[Items listed in a dataset]
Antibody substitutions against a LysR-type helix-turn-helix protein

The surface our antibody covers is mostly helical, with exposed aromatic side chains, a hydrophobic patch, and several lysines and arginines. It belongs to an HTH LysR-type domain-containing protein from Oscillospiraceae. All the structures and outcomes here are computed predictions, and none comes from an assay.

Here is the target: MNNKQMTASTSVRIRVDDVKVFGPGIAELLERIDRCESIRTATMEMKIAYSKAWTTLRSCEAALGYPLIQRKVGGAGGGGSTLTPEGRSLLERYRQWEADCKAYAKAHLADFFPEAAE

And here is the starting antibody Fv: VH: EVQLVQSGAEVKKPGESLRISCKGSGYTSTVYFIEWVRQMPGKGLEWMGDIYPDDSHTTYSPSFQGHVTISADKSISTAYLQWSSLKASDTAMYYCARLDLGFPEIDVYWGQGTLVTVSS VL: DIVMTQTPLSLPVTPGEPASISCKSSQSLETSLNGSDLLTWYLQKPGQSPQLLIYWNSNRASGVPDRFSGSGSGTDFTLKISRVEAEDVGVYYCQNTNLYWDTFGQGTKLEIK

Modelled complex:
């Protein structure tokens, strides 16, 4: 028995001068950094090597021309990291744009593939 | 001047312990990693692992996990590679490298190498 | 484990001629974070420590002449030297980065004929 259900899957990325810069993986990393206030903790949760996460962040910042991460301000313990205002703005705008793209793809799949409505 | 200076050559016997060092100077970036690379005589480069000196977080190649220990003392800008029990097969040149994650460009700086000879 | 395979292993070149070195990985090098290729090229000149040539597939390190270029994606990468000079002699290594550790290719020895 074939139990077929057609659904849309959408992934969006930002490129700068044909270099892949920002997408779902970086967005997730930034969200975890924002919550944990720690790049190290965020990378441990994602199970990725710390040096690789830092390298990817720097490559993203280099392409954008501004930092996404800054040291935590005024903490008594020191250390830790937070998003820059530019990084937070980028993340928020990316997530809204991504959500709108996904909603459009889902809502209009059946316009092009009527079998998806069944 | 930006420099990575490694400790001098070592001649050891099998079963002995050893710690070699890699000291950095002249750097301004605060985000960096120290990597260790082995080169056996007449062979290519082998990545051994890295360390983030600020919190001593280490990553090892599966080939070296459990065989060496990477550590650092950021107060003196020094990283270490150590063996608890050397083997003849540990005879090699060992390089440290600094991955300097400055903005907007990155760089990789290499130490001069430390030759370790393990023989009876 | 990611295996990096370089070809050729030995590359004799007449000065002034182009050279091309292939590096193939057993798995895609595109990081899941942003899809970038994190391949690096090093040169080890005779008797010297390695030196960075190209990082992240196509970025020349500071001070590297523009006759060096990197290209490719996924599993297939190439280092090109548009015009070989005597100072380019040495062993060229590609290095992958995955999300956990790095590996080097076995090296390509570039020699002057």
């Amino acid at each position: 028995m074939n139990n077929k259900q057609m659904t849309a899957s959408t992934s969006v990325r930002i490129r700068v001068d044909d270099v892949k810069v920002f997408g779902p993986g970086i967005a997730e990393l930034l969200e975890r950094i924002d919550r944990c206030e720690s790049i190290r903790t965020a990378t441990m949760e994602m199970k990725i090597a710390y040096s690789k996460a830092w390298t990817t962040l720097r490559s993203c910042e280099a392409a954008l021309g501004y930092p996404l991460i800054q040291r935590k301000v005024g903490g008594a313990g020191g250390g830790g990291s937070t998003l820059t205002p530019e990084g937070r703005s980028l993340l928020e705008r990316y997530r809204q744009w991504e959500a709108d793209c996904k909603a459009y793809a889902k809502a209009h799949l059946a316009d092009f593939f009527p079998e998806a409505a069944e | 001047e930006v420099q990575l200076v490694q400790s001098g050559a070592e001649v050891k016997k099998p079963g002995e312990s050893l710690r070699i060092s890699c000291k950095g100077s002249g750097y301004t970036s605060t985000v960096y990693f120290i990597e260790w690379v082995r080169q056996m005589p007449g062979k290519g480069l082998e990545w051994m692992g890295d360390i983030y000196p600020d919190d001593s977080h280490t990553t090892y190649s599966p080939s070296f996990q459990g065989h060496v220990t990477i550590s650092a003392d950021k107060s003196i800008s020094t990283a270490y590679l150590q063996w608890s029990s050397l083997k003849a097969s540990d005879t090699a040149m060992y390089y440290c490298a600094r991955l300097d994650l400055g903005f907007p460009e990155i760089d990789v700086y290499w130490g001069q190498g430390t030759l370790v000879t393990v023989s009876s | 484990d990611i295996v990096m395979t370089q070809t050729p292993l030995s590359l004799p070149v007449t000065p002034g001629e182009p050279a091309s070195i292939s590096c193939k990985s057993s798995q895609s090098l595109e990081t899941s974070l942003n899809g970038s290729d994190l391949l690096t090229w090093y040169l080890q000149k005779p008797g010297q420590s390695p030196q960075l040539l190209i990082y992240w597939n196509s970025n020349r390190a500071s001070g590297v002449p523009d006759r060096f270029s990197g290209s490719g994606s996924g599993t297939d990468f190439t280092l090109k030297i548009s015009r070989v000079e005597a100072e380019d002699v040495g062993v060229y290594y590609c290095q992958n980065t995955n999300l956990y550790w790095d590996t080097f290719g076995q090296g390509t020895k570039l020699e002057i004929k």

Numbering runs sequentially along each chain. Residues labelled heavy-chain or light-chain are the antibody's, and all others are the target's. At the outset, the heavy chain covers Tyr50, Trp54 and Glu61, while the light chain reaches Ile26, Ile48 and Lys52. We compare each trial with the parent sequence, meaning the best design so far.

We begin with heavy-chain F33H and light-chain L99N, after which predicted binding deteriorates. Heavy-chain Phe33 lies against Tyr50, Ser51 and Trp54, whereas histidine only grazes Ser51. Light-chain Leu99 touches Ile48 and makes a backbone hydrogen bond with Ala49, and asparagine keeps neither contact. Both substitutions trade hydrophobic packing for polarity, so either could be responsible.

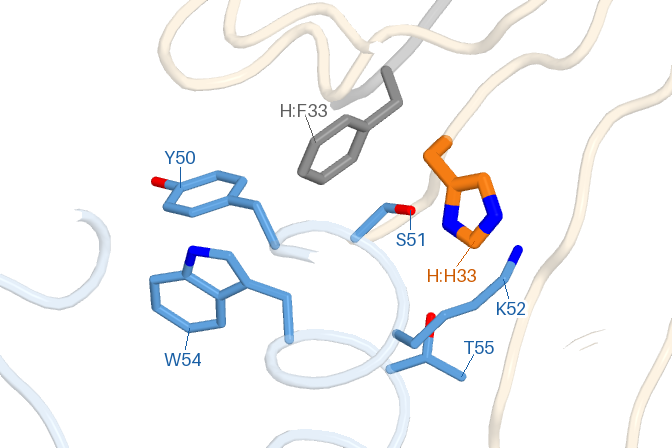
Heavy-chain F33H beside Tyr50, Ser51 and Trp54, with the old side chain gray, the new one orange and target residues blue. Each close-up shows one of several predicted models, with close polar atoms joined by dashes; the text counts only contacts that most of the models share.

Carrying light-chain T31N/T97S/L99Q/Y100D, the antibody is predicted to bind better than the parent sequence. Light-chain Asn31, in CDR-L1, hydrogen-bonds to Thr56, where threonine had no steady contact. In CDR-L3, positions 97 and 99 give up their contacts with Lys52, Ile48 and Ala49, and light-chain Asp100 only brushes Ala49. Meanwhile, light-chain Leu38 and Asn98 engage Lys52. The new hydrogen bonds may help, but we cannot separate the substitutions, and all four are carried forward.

§ Task: Please restate each entry exactly, but drop any picture it holds.

§ Problem solution:
Antibody substitutions against a LysR-type helix-turn-helix protein

The surface our antibody covers is mostly helical, with exposed aromatic side chains, a hydrophobic patch, and several lysines and arginines. It belongs to an HTH LysR-type domain-containing protein from Oscillospiraceae. All the structures and outcomes here are computed predictions, and none comes from an assay.

Here is the target: MNNKQMTASTSVRIRVDDVKVFGPGIAELLERIDRCESIRTATMEMKIAYSKAWTTLRSCEAALGYPLIQRKVGGAGGGGSTLTPEGRSLLERYRQWEADCKAYAKAHLADFFPEAAE

And here is the starting antibody Fv: VH: EVQLVQSGAEVKKPGESLRISCKGSGYTSTVYFIEWVRQMPGKGLEWMGDIYPDDSHTTYSPSFQGHVTISADKSISTAYLQWSSLKASDTAMYYCARLDLGFPEIDVYWGQGTLVTVSS VL: DIVMTQTPLSLPVTPGEPASISCKSSQSLETSLNGSDLLTWYLQKPGQSPQLLIYWNSNRASGVPDRFSGSGSGTDFTLKISRVEAEDVGVYYCQNTNLYWDTFGQGTKLEIK

Modelled complex:
């Protein structure tokens, strides 16, 4: 028995001068950094090597021309990291744009593939 | 001047312990990693692992996990590679490298190498 | 484990001629974070420590002449030297980065004929 259900899957990325810069993986990393206030903790949760996460962040910042991460301000313990205002703005705008793209793809799949409505 | 200076050559016997060092100077970036690379005589480069000196977080190649220990003392800008029990097969040149994650460009700086000879 | 395979292993070149070195990985090098290729090229000149040539597939390190270029994606990468000079002699290594550790290719020895 074939139990077929057609659904849309959408992934969006930002490129700068044909270099892949920002997408779902970086967005997730930034969200975890924002919550944990720690790049190290965020990378441990994602199970990725710390040096690789830092390298990817720097490559993203280099392409954008501004930092996404800054040291935590005024903490008594020191250390830790937070998003820059530019990084937070980028993340928020990316997530809204991504959500709108996904909603459009889902809502209009059946316009092009009527079998998806069944 | 930006420099990575490694400790001098070592001649050891099998079963002995050893710690070699890699000291950095002249750097301004605060985000960096120290990597260790082995080169056996007449062979290519082998990545051994890295360390983030600020919190001593280490990553090892599966080939070296459990065989060496990477550590650092950021107060003196020094990283270490150590063996608890050397083997003849540990005879090699060992390089440290600094991955300097400055903005907007990155760089990789290499130490001069430390030759370790393990023989009876 | 990611295996990096370089070809050729030995590359004799007449000065002034182009050279091309292939590096193939057993798995895609595109990081899941942003899809970038994190391949690096090093040169080890005779008797010297390695030196960075190209990082992240196509970025020349500071001070590297523009006759060096990197290209490719996924599993297939190439280092090109548009015009070989005597100072380019040495062993060229590609290095992958995955999300956990790095590996080097076995090296390509570039020699002057």
């Amino acid at each position: 028995m074939n139990n077929k259900q057609m659904t849309a899957s959408t992934s969006v990325r930002i490129r700068v001068d044909d270099v892949k810069v920002f997408g779902p993986g970086i967005a997730e990393l930034l969200e975890r950094i924002d919550r944990c206030e720690s790049i190290r903790t965020a990378t441990m949760e994602m199970k990725i090597a710390y040096s690789k996460a830092w390298t990817t962040l720097r490559s993203c910042e280099a392409a954008l021309g501004y930092p996404l991460i800054q040291r935590k301000v005024g903490g008594a313990g020191g250390g830790g990291s937070t998003l820059t205002p530019e990084g937070r703005s980028l993340l928020e705008r990316y997530r809204q744009w991504e959500a709108d793209c996904k909603a459009y793809a889902k809502a209009h799949l059946a316009d092009f593939f009527p079998e998806a409505a069944e | 001047e930006v420099q990575l200076v490694q400790s001098g050559a070592e001649v050891k016997k099998p079963g002995e312990s050893l710690r070699i060092s890699c000291k950095g100077s002249g750097y301004t970036s605060t985000v960096y990693f120290i990597e260790w690379v082995r080169q056996m005589p007449g062979k290519g480069l082998e990545w051994m692992g890295d360390i983030y000196p600020d919190d001593s977080h280490t990553t090892y190649s599966p080939s070296f996990q459990g065989h060496v220990t990477i550590s650092a003392d950021k107060s003196i800008s020094t990283a270490y590679l150590q063996w608890s029990s050397l083997k003849a097969s540990d005879t090699a040149m060992y390089y440290c490298a600094r991955l300097d994650l400055g903005f907007p460009e990155i760089d990789v700086y290499w130490g001069q190498g430390t030759l370790v000879t393990v023989s009876s | 484990d990611i295996v990096m395979t370089q070809t050729p292993l030995s590359l004799p070149v007449t000065p002034g001629e182009p050279a091309s070195i292939s590096c193939k990985s057993s798995q895609s090098l595109e990081t899941s974070l942003n899809g970038s290729d994190l391949l690096t090229w090093y040169l080890q000149k005779p008797g010297q420590s390695p030196q960075l040539l190209i990082y992240w597939n196509s970025n020349r390190a500071s001070g590297v002449p523009d006759r060096f270029s990197g290209s490719g994606s996924g599993t297939d990468f190439t280092l090109k030297i548009s015009r070989v000079e005597a100072e380019d002699v040495g062993v060229y290594y590609c290095q992958n980065t995955n999300l956990y550790w790095d590996t080097f290719g076995q090296g390509t020895k570039l020699e002057i004929k």

Numbering runs sequentially along each chain. Residues labelled heavy-chain or light-chain are the antibody's, and all others are the target's. At the outset, the heavy chain covers Tyr50, Trp54 and Glu61, while the light chain reaches Ile26, Ile48 and Lys52. We compare each trial with the parent sequence, meaning the best design so far.

We begin with heavy-chain F33H and light-chain L99N, after which predicted binding deteriorates. Heavy-chain Phe33 lies against Tyr50, Ser51 and Trp54, whereas histidine only grazes Ser51. Light-chain Leu99 touches Ile48 and makes a backbone hydrogen bond with Ala49, and asparagine keeps neither contact. Both substitutions trade hydrophobic packing for polarity, so either could be responsible.

Heavy-chain F33H beside Tyr50, Ser51 and Trp54, with the old side chain gray, the new one orange and target residues blue. Each close-up shows one of several predicted models, with close polar atoms joined by dashes; the text counts only contacts that most of the models share.

Carrying light-chain T31N/T97S/L99Q/Y100D, the antibody is predicted to bind better than the parent sequence. Light-chain Asn31, in CDR-L1, hydrogen-bonds to Thr56, where threonine had no steady contact. In CDR-L3, positions 97 and 99 give up their contacts with Lys52, Ile48 and Ala49, and light-chain Asp100 only brushes Ala49. Meanwhile, light-chain Leu38 and Asn98 engage Lys52. The new hydrogen bonds may help, but we cannot separate the substitutions, and all four are carried forward.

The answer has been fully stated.